Feeling gratitude towards the onset of our shelter-in-place order taking place just as spring arrived has been an important mental exercise. Getting outside as much as possible has been so very wonderful. I am thankful that I can take advantage of living in a rural setting with an abundance of outdoor space. I have also started to accept all of the emotions I am feeling rather than pushing back against the negative, energy zapping ones. Engaging in this exercise outdoors, on a walk or run, has been very positive.
There are many, but what is one take away from all of the challenges and changes you’ve faced?

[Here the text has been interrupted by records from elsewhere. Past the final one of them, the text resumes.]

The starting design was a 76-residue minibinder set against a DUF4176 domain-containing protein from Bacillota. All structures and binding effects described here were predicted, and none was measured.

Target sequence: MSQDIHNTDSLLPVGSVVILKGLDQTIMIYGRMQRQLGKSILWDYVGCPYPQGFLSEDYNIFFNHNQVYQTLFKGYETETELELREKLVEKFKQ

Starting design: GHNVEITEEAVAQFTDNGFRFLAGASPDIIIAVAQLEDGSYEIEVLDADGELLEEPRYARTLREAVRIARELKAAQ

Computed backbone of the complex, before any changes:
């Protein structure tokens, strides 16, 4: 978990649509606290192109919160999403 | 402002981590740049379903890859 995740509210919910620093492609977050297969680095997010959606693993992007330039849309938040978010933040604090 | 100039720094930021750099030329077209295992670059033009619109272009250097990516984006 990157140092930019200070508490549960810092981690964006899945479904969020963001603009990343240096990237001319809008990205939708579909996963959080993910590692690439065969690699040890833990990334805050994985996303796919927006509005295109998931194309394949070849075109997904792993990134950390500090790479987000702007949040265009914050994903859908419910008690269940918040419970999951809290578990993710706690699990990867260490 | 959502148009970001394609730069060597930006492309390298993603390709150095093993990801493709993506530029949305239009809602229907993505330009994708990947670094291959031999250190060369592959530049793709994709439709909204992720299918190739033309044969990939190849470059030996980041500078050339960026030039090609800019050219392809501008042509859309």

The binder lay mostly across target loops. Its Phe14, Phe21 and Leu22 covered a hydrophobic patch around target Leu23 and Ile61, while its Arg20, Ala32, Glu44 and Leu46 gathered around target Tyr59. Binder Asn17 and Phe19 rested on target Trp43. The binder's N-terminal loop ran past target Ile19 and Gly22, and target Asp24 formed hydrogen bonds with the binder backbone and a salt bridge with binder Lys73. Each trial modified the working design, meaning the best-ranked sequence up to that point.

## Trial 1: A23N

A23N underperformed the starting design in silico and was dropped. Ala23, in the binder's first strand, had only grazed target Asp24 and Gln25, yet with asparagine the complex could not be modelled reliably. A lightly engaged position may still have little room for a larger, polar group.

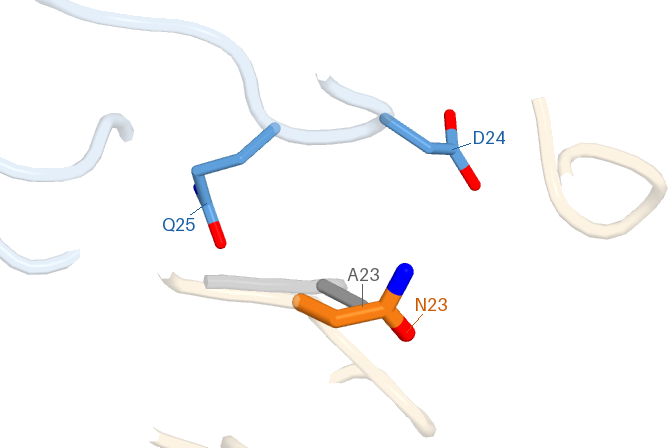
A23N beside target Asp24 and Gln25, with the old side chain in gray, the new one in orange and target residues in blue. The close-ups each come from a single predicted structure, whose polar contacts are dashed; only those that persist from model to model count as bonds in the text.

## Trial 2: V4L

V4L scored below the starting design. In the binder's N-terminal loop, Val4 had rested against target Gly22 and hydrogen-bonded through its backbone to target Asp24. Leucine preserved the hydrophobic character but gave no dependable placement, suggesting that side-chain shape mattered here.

Time doesn’t stop, and we’ve made it 4 weeks so far. 4 weeks! Week #1 felt awful and seemed to prompt the same question over and over, which was focused on how I was going to make it through what seemed like the most challenging series of events of my 17 year career. That first week seems so long ago already, and the adjustment to my new schedule and new routine feels…well…normal. I miss my clients terribly. I miss my employees terribly. I love our office and I miss regularly working within its confines terribly. But if we can thrust ourselves through the most difficult part of this change; come out the other side with our well-being in tact; and re-prioritize what is truly important to each of us, we have all the evidence we need to support that we can do anything. We are amazing creatures and what better time to test and trust our ability to cope than with these very trying times.
1 thought on “The Cumulative Changes of COVID-19: A Therapist’s Perspective on a Dual Reality”
Erin, thank you! Thank you for your vulnerability which gives us(those of us who feel like we have to be the “strong” ones) permission to feel all things in this moment. Your honest reflection reminded me to do and be what I have always done best and that is … be the real me warts and all.
To not live fully in this moment is to deny oneself the opportunity to be a full participant in this humbling and Holy hinge-point in history.